Many of these elements are present in the Modi government’s strategy to stonewall the protests of farmers. As they wended their way from Punjab, on tractors and trucks and buses, to Delhi, barricades were erected and roads dug up to prevent them from reaching Delhi. They were sprayed with water cannons, even beaten at places. Nevertheless, the protestors broke through. Their aim was to reach Ramlila Ground or Jantar Mantar, to communicate to the Capital’s residents their worries over the farm laws. No, go to Burari, said the administration. The farmers interpreted the administration’s order as an attempt to invisibilise their protest, precisely the point the protestors at Shaheen Bagh would cite to those who counselled them to shift from the Delhi-Noida link road. 

As the farmers journeyed and reached Delhi, BJP leaders, including Haryana Chief Minister Manohar Lal Khattar, took to demonising them as Khalistani supporters and Naxalites. Fake photos and videos were floated to show protestors chanting pro-Khalistan, pro-Pakistan and anti-Modi slogans. OpIndia, a right-wing portal, carried a piece under the headline, “Will not say Jai Hind, will teach lesson to Modi like we taught Indira.” Their endeavour was to portray the protestors as anti-national in the hope of stoking the national sentiment against them.

Yet, at this point, the BJP decided to open negotiations with the farmers, without laying down any conditions. It is not hard to imagine why. Realising that the farmers joining those camped outside Delhi were not only Sikh, but also Hindu, the BJP presumably recognised the implausibility of convincing the nation that the protestors are anti-national or dancing to the Opposition’s tune. This is more so as the farmers’ protest has had an echo in pockets of north India’s agricultural belt, which the BJP had swept in the 2019 national election.

Limits of Hindutva

It can be said that the BJP’s weapon of Hindutva failed to split social groups tied by economic interests. Indeed, for once over the last six years, the politics of interest seems to have subordinated the politics of identity. Instead of exposing the limitation of Hindutva, the Modi government thought it prudent to open negotiations with the farmers.

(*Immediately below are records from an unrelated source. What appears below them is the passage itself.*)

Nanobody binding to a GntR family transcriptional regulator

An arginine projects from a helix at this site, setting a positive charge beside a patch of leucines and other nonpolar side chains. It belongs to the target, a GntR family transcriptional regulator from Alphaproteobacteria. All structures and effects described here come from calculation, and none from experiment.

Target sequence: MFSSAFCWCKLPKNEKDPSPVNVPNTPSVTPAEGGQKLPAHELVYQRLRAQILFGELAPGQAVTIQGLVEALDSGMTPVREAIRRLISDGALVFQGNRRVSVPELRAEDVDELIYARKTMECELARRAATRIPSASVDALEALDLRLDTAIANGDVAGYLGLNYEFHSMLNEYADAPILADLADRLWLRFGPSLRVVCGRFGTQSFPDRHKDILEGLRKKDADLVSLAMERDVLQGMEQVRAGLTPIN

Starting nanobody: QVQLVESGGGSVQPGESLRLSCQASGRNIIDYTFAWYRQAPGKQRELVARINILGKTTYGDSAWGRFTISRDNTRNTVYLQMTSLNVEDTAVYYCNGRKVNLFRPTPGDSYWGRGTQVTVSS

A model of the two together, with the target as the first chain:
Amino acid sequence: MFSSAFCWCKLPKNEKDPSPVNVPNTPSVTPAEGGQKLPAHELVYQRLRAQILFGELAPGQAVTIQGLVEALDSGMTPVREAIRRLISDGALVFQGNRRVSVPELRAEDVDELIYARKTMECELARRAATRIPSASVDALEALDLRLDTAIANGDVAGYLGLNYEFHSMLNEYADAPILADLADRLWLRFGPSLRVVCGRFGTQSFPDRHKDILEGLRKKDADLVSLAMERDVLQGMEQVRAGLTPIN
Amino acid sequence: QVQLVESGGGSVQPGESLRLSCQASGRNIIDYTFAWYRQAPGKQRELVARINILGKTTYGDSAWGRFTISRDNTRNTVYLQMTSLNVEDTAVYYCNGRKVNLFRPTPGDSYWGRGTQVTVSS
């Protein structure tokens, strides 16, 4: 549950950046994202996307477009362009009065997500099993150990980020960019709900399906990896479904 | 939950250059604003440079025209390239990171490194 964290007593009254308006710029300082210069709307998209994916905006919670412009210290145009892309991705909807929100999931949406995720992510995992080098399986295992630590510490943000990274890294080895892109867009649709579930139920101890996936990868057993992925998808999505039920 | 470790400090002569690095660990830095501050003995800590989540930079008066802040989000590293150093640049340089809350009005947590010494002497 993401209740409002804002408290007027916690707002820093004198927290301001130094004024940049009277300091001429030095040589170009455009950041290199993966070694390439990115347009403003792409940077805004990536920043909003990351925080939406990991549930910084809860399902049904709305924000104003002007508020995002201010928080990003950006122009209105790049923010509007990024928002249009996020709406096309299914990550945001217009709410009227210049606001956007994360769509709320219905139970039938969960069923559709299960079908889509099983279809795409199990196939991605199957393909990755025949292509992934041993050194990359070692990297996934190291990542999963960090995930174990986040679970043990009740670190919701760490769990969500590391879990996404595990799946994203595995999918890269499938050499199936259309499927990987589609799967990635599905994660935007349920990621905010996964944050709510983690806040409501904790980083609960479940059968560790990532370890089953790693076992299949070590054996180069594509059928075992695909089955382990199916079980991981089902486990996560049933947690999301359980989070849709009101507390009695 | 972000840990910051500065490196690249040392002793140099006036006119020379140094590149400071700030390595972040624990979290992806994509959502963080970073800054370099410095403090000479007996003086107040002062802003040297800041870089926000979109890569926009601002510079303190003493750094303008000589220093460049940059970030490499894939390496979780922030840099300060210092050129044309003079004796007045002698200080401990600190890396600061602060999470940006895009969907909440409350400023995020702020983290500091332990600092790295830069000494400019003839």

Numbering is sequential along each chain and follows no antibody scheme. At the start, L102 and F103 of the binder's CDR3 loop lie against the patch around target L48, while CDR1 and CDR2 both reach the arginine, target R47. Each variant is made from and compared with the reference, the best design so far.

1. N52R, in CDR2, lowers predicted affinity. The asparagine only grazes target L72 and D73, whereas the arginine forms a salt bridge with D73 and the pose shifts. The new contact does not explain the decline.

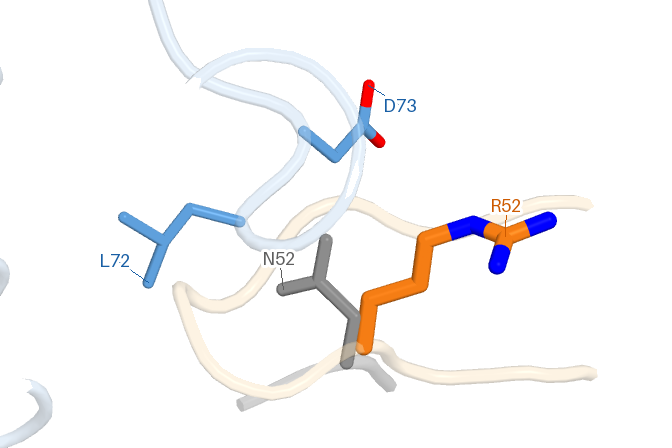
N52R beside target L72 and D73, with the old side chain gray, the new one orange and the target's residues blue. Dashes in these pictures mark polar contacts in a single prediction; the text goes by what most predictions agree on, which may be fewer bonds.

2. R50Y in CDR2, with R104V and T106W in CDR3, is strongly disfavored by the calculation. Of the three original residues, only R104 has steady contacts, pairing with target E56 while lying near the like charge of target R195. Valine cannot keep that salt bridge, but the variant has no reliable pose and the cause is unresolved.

It is also not easy to demonise Sikhs, despite Punjab being rocked by a militant secessionist for a decade. Hindutva has not imagined the Hindu-Sikh relationship as one of conflict, as it has the Hindu-Muslim relationship. It has often portrayed the Sikhs as the fighting arm of the Hindus; its definition of who is Indian includes Sikhs, as India is both their holy land and fatherland. A muscular approach to the problems of Punjab’s peasantry could turn the State restive and pose a national security problem. Punjab is at the border with Pakistan. Through Punjab also passes the most accessible route to Kashmir, which remains alienated from India. A restless Punjab and a disaffected Kashmir could just be too hot a problem for any regime to handle, especially with China looming over Ladakh. A troubled Punjab could also turn its social relations fraught, with Hindus constituting 38 percent of the State’s population.

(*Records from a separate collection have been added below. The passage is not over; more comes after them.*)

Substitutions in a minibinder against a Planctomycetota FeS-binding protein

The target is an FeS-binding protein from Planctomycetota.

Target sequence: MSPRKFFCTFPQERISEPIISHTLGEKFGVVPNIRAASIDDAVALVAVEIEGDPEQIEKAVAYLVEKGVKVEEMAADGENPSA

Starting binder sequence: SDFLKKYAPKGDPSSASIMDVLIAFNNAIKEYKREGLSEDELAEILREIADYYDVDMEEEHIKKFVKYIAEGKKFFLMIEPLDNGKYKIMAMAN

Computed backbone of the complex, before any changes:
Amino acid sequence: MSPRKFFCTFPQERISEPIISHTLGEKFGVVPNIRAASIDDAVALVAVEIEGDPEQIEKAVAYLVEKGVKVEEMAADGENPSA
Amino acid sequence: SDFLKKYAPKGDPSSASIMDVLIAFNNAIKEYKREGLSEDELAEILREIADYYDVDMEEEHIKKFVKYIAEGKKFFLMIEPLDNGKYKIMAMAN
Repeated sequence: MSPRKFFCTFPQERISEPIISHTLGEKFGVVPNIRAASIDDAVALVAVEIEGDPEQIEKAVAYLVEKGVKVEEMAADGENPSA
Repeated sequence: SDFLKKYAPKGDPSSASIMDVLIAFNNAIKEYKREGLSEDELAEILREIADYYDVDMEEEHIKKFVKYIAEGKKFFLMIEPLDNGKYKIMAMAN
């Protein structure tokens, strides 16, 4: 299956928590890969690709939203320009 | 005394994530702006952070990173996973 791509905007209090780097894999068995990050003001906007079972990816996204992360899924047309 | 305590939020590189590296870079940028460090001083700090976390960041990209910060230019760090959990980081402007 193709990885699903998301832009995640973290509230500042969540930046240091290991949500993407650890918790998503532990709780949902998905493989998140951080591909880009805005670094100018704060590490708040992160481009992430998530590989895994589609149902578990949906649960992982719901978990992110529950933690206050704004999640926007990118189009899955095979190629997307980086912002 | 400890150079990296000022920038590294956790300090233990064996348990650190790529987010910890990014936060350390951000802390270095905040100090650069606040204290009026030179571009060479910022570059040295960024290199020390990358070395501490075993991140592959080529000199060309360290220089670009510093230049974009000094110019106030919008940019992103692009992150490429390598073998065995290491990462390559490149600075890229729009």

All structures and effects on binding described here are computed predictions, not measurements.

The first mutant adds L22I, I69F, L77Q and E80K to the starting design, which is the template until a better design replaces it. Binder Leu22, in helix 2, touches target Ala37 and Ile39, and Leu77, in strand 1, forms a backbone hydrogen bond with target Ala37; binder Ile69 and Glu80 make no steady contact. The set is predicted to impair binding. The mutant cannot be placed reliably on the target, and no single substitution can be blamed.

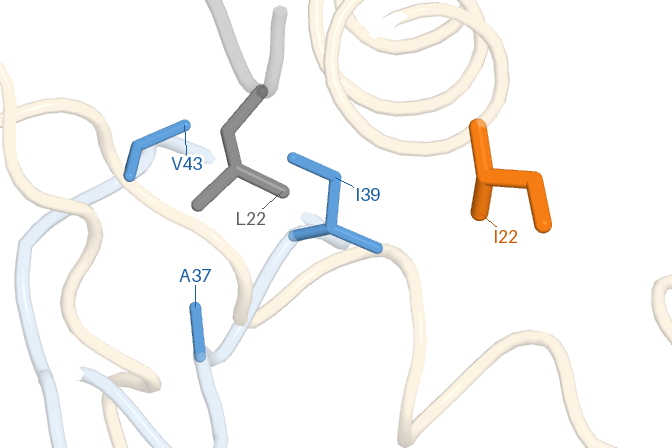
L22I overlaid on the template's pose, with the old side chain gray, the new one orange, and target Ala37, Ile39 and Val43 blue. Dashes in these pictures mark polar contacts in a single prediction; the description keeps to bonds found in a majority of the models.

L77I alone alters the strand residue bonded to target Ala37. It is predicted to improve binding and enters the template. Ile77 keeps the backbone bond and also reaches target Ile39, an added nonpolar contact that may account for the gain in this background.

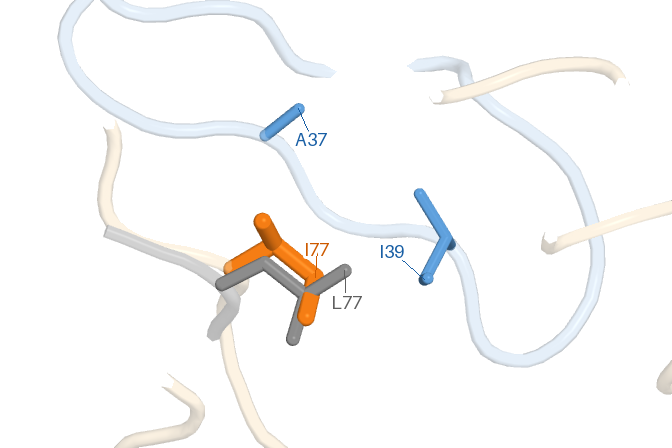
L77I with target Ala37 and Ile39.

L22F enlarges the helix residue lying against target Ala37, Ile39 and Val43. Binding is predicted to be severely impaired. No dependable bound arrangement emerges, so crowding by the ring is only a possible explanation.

Yet, at the same time, it seems inconceivable that the Modi government will withdraw the three farms laws, as it prefers to persist with a mistake than rectify it. As of now, it is hard to tell whether the Modi government’s decision to open negotiations with the farmers is merely a PR exercise, designed to persuade the non-farming public that it is willing to listen to dissenters, or a genuine attempt to redress the fears and grievances of the farmers. It can only be hoped that it is the latter, for the BJP will have by now understood that suppressing the protest of Sikhs and farmers is nowhere as simple as it was to stamp out the disquiet of Muslims on the CAA.

The author is an independent journalist. The views are personal.